> Required work:
The first line of the data below and every line after it, through the one with "This is the", must be transcribed without change.

(Items from a dataset)
——

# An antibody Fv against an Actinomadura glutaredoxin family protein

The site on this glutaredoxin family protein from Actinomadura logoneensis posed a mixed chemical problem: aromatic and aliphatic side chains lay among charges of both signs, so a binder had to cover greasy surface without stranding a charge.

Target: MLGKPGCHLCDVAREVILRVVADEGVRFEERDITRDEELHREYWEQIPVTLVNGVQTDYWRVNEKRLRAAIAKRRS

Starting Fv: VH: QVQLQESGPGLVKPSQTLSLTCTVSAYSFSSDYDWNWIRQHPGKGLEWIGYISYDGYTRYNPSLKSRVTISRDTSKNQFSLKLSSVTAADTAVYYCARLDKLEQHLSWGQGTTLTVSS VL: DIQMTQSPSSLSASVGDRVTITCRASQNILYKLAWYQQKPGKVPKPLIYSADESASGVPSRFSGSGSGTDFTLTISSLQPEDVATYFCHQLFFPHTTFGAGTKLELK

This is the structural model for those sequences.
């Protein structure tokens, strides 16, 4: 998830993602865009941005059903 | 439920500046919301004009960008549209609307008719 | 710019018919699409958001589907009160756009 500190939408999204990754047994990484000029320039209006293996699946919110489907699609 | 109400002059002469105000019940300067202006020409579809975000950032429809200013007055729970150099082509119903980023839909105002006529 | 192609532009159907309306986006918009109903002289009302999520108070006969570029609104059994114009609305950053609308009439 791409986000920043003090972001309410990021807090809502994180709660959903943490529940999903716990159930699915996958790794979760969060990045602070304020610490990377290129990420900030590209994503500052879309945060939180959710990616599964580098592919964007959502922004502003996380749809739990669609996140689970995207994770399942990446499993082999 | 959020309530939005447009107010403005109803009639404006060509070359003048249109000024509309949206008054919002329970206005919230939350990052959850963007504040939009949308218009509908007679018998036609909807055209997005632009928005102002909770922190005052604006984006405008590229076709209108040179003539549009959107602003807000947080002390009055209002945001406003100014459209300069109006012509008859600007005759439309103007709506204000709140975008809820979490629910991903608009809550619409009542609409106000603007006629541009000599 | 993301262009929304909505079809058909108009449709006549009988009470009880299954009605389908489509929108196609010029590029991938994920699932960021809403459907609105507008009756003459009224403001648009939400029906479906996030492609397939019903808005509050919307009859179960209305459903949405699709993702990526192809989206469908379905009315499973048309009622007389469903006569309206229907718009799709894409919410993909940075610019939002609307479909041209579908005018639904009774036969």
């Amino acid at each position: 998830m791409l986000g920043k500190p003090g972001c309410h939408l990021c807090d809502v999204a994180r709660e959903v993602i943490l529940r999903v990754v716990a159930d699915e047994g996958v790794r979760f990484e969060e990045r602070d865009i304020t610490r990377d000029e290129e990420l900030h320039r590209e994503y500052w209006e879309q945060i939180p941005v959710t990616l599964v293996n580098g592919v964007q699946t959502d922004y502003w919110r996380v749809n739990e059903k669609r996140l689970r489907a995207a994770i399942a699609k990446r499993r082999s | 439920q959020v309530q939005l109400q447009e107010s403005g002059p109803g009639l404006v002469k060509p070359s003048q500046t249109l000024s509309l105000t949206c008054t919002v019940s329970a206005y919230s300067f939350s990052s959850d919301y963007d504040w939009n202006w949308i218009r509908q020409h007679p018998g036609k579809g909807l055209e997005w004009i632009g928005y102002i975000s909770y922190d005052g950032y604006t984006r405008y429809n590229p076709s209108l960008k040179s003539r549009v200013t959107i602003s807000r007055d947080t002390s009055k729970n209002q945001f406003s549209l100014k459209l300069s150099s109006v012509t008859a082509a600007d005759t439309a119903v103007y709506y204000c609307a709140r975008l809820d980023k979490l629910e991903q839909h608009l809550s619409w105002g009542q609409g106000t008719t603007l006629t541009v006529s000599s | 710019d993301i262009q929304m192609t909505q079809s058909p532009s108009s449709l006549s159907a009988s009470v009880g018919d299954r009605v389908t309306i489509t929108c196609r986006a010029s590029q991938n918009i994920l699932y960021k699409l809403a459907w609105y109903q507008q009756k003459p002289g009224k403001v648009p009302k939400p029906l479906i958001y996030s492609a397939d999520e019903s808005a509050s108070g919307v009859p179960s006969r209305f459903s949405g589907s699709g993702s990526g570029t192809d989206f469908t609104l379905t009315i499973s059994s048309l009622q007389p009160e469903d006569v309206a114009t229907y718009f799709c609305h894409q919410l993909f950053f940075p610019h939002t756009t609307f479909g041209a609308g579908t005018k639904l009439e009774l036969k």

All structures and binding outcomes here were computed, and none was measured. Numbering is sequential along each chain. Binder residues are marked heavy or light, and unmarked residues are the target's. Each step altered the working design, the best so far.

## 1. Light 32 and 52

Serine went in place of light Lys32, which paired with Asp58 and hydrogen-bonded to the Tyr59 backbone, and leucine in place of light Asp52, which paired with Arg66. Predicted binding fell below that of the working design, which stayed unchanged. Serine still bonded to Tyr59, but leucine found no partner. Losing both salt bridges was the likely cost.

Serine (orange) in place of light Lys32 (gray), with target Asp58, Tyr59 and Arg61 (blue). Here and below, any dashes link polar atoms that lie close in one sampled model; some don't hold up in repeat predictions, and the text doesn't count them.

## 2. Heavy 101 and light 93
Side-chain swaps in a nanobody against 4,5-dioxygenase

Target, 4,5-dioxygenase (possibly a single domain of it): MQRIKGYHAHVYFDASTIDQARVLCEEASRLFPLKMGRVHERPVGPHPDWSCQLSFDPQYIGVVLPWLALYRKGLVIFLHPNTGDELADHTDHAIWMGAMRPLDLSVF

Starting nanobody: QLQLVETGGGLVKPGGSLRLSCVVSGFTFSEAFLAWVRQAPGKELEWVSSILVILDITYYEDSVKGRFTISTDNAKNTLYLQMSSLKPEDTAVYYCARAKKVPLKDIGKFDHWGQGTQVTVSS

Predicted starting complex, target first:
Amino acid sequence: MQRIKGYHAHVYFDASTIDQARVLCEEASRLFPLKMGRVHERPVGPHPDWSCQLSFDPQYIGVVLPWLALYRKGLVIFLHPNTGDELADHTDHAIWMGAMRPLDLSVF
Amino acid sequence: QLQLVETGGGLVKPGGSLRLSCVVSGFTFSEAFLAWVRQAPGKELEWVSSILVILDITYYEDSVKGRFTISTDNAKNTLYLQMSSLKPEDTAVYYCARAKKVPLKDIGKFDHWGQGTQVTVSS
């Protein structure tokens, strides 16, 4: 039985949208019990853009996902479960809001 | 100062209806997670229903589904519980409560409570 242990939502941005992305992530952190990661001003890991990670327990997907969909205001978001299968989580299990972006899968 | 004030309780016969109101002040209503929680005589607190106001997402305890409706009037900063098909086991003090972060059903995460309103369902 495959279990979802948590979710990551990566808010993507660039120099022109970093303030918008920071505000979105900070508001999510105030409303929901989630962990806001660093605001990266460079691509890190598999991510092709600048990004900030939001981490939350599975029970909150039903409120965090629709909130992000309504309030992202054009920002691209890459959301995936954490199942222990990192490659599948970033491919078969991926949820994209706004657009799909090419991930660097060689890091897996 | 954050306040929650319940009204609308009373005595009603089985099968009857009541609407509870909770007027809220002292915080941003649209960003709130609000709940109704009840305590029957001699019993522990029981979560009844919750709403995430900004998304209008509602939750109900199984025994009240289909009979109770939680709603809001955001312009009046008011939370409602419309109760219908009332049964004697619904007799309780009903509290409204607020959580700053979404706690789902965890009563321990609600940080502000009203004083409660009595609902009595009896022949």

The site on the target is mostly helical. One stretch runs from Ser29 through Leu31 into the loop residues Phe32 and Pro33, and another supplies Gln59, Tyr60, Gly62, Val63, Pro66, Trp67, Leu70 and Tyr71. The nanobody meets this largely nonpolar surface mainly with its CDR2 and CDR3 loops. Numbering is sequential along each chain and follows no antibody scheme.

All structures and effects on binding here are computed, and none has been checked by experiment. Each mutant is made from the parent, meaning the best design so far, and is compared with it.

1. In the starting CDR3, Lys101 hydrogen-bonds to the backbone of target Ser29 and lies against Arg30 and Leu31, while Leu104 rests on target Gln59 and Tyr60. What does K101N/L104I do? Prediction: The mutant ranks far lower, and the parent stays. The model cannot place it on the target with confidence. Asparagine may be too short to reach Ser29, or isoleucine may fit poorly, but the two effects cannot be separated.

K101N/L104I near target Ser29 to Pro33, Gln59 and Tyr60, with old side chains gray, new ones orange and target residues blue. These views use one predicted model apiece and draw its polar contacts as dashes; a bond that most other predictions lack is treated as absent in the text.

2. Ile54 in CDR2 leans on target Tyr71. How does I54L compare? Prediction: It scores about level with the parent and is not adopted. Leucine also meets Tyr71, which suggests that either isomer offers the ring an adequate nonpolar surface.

——

> Output of the exercise:
# An antibody Fv against an Actinomadura glutaredoxin family protein

The site on this glutaredoxin family protein from Actinomadura logoneensis posed a mixed chemical problem: aromatic and aliphatic side chains lay among charges of both signs, so a binder had to cover greasy surface without stranding a charge.

Target: MLGKPGCHLCDVAREVILRVVADEGVRFEERDITRDEELHREYWEQIPVTLVNGVQTDYWRVNEKRLRAAIAKRRS

Starting Fv: VH: QVQLQESGPGLVKPSQTLSLTCTVSAYSFSSDYDWNWIRQHPGKGLEWIGYISYDGYTRYNPSLKSRVTISRDTSKNQFSLKLSSVTAADTAVYYCARLDKLEQHLSWGQGTTLTVSS VL: DIQMTQSPSSLSASVGDRVTITCRASQNILYKLAWYQQKPGKVPKPLIYSADESASGVPSRFSGSGSGTDFTLTISSLQPEDVATYFCHQLFFPHTTFGAGTKLELK

This is the structural model for those sequences.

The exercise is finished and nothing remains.